The news: In October 2010, WikiLeaks released a treasure trove of 391,832 classified military documents on the Iraq War. Included in those documents was data on just how many people had died in the country since 2003, as logged by analysts.

It was a huge mass of data, and now the Guardian has mapped WikiLeaks' data into an interactive Google Map, revealing just how huge the scope of the violence really was. 

By charting, according to their military heading and geographic location, nearly 60,000 incidents that killed over 100,000 people, it's clear that nearly every corner of Iraq paid a bloody price during the chaos that followed the Bush administration's invasion in 2003. 

The data: The full map is below, centered on Baghdad. But by zooming out, you can find details on every one of the 109,032 deaths logged by WikiLeaks across Iraq during the period of 2004-2009, broken down into category. Though 2006-2007 were by far the bloodiest years (together, the two-year period saw nearly 71,000 deaths), every year was exceptionally violent. 

Approximately 66,000 of the deaths were categorized as "civilian," and approximately 176,000 people were additionally wounded. Baghdad alone saw some 45,000 deaths, or approximately 0.97% of its prewar population of 4,689,000 in 2001. Most of the fatalities were from direct or indirect fire, improvised explosive devices, terrorist attacks or the vague category of "murder."

Killings are rampant across Baghdad, with nearly every neighborhood and major street having experienced shootings, bombings, urban warfare or politically motivated slayings. Even the Green Zone, the heavily fortified center of international presence in the district of Karkh, has seen spates of bombings and rocket attacks that have claimed many lives. Nowhere has been spared.

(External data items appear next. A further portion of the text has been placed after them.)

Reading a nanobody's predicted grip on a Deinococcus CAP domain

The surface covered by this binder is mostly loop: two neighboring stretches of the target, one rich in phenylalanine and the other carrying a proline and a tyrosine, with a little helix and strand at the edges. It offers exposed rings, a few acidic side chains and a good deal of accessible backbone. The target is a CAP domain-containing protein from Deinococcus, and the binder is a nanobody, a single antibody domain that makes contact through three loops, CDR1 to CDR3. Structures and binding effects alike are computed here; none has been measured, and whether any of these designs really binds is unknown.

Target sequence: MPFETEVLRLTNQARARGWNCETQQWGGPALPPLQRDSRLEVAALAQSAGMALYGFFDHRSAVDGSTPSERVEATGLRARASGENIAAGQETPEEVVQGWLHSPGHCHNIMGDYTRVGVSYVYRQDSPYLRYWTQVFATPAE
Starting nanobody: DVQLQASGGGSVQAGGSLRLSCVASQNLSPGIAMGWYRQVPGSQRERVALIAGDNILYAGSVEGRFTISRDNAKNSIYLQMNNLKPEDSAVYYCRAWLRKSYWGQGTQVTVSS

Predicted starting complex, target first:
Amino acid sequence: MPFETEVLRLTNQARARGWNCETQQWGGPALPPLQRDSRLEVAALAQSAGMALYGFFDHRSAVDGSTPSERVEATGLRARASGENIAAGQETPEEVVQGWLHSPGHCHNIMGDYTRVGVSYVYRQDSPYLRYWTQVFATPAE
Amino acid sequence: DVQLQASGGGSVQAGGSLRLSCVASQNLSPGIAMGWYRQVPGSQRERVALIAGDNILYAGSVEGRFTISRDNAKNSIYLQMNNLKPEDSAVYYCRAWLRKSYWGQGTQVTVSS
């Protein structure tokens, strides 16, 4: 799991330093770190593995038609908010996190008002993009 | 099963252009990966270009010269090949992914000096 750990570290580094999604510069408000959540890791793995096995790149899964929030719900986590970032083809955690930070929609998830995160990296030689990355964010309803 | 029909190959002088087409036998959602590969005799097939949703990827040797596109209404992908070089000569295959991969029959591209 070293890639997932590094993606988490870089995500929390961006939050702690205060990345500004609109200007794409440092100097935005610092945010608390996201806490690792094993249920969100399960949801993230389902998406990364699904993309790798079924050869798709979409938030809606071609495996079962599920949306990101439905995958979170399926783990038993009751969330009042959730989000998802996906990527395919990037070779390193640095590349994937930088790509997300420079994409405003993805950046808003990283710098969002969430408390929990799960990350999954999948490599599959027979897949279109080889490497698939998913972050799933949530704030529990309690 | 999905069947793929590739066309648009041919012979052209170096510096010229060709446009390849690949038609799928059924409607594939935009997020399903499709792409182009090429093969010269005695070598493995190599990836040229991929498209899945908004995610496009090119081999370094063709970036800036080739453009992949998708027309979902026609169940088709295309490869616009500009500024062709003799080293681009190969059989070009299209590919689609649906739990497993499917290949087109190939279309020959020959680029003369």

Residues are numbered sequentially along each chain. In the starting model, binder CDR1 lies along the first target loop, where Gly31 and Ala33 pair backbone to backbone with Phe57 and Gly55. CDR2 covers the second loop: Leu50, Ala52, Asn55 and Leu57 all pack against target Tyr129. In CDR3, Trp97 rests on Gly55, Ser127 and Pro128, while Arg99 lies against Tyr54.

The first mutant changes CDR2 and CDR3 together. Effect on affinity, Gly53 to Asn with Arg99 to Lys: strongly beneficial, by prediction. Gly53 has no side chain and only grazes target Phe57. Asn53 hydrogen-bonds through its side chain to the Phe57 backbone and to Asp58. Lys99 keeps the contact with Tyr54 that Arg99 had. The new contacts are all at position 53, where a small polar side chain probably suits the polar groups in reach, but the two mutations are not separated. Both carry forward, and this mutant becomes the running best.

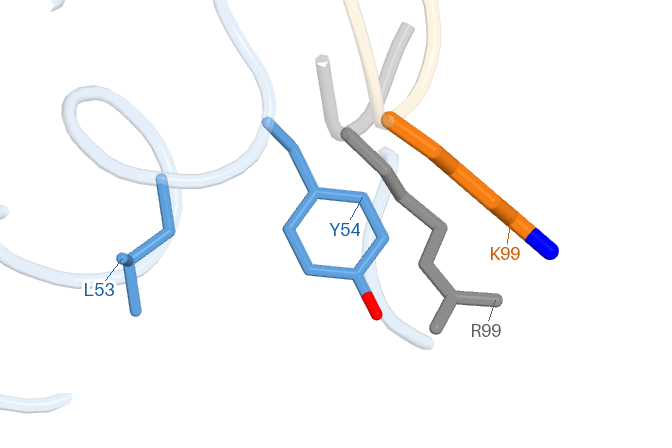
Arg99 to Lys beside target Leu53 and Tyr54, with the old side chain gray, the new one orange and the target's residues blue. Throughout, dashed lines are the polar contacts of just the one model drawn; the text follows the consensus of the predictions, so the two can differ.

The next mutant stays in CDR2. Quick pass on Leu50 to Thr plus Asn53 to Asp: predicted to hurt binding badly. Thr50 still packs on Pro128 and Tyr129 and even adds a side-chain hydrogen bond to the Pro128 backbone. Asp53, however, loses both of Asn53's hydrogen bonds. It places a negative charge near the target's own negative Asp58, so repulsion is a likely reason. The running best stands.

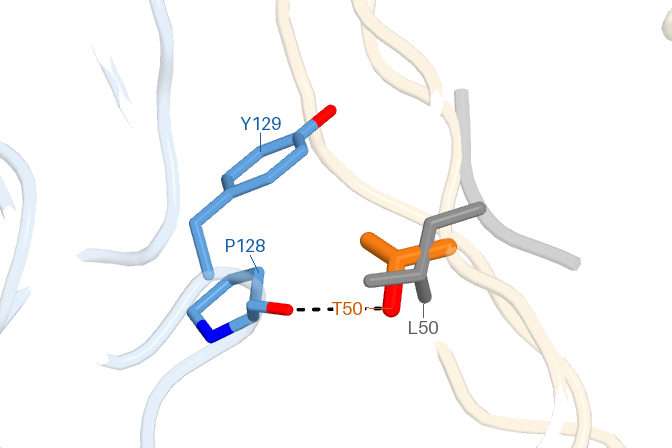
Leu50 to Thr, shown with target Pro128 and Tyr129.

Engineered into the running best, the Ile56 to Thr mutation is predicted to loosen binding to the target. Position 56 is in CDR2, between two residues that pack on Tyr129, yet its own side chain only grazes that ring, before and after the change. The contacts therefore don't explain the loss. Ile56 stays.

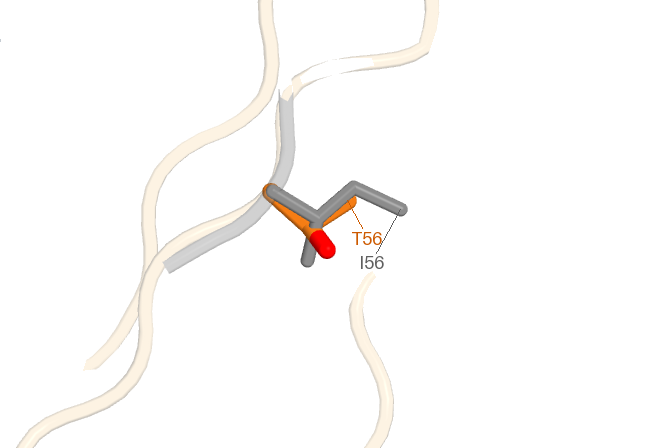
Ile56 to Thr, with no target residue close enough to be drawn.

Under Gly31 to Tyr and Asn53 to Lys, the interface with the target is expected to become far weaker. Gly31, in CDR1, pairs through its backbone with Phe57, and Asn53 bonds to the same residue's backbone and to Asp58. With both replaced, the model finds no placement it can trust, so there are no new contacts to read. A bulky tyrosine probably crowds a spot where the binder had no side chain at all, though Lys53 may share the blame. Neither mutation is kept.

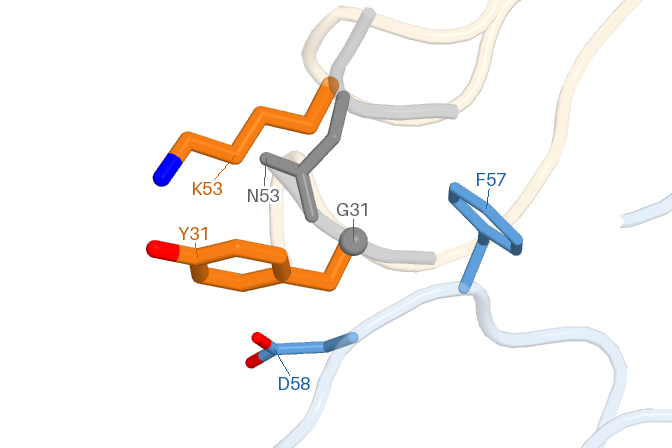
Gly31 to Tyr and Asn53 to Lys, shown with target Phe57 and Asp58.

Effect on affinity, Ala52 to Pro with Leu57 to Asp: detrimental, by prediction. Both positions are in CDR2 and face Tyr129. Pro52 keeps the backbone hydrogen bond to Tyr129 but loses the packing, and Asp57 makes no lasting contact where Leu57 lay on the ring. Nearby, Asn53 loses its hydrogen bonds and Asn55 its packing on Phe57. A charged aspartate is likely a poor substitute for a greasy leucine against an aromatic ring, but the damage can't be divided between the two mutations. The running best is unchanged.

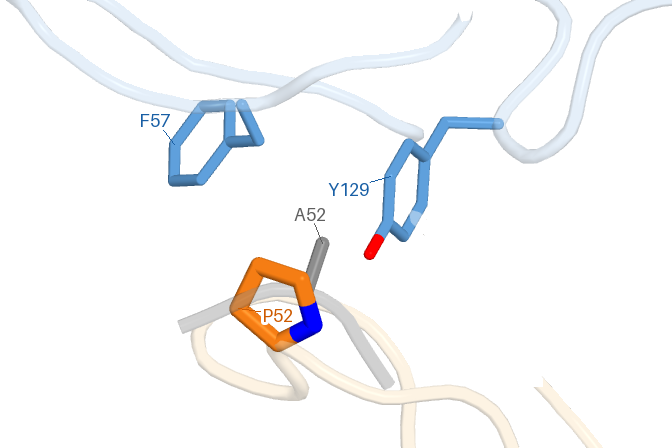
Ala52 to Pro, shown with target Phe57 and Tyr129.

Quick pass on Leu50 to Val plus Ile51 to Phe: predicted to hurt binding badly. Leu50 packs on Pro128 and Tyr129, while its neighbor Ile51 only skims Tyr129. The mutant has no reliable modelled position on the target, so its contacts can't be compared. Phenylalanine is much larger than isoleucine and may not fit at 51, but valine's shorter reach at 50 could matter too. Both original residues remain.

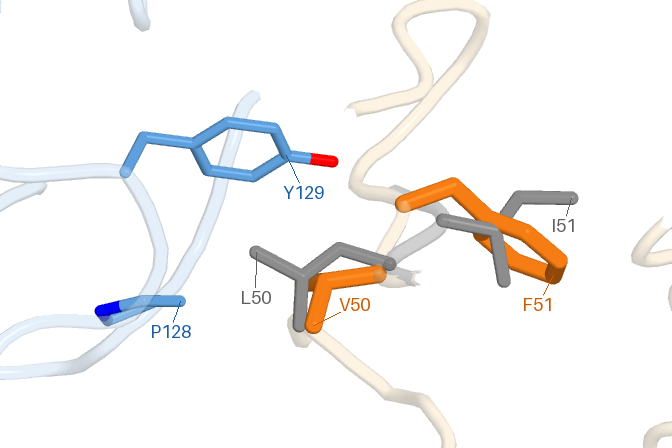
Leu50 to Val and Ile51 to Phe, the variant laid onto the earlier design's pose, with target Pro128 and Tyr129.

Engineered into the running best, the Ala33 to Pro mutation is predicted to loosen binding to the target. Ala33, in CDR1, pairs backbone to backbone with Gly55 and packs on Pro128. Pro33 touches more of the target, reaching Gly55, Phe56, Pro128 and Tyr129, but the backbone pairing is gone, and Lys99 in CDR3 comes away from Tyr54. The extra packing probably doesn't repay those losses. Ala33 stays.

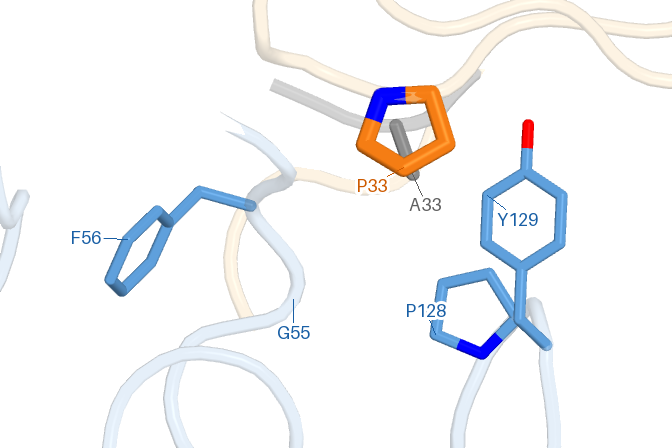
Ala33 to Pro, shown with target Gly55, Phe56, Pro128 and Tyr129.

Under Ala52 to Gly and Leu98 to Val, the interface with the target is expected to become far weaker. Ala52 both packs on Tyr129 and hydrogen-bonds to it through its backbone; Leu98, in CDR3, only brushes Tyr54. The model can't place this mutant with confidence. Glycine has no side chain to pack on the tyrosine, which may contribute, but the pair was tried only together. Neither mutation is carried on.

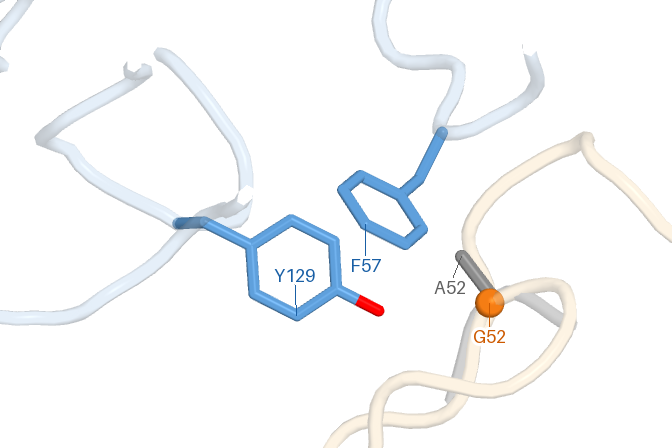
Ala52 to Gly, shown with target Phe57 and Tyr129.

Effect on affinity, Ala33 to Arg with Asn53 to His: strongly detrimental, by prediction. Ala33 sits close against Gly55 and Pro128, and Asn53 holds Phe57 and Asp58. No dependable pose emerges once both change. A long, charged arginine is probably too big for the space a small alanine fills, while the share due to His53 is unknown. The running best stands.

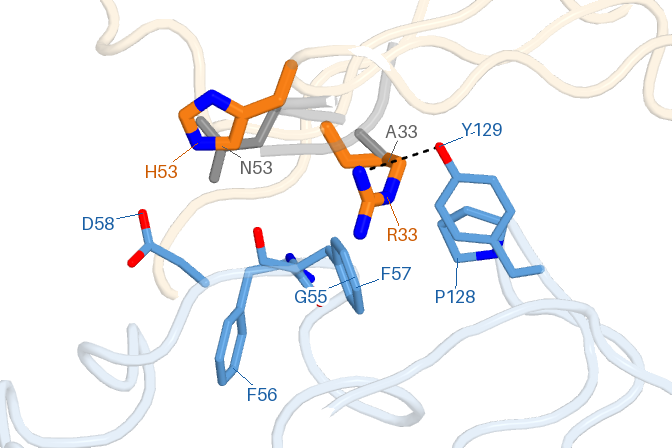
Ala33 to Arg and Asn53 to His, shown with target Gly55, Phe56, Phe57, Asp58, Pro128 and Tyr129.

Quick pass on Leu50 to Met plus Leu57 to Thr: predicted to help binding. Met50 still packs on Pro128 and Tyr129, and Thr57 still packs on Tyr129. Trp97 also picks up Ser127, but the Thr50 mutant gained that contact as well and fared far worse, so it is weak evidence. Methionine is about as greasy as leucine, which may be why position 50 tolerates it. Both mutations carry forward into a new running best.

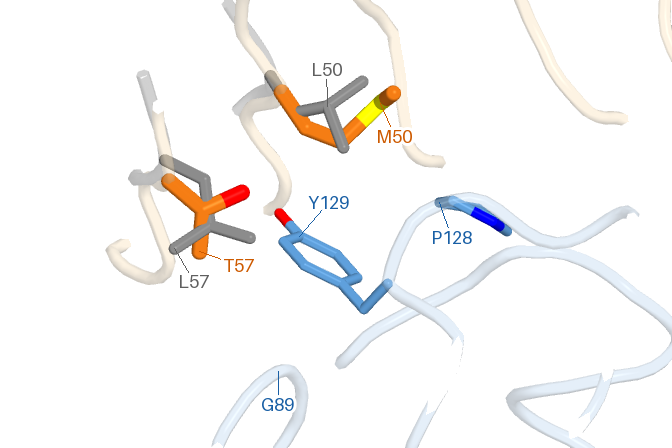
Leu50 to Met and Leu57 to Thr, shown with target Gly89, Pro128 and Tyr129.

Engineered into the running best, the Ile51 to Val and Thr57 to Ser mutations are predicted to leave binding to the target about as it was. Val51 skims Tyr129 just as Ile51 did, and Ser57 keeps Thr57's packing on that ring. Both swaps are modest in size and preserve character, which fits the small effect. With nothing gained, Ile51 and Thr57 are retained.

It gets worse: It's important to keep in mind that the 109,032 number represents just a slice of the deaths that occurred as the direct or indirect result of the Iraq War. The Iraq Body Count project has counted just short of 200,000 violent deaths since hostilities began, while another study by an international team of researchers published in PLOS Medicine estimated that as many as 405,000 people had died as of mid-2011. 

Of the deaths in the latter study, 60% were said to be violent, while 40% were victims of collapsed public services. Destroyed hospitals, rampant physical and mental illness, nonexistent emergency services and a devastated economy and infrastructure have taken almost as many lives as guns and bombs.

The bodies keep coming. Throughout 2013, nearly 10,000 people were killed by militant attacks across Iraq. The U.N. thinks that as many as 24,000 people have been killed or injured by Islamic State fighters in just the first 8 months of 2014, meaning Iraq's nightmare is not yet over, and, as scary as it might be, may not have an end in sight.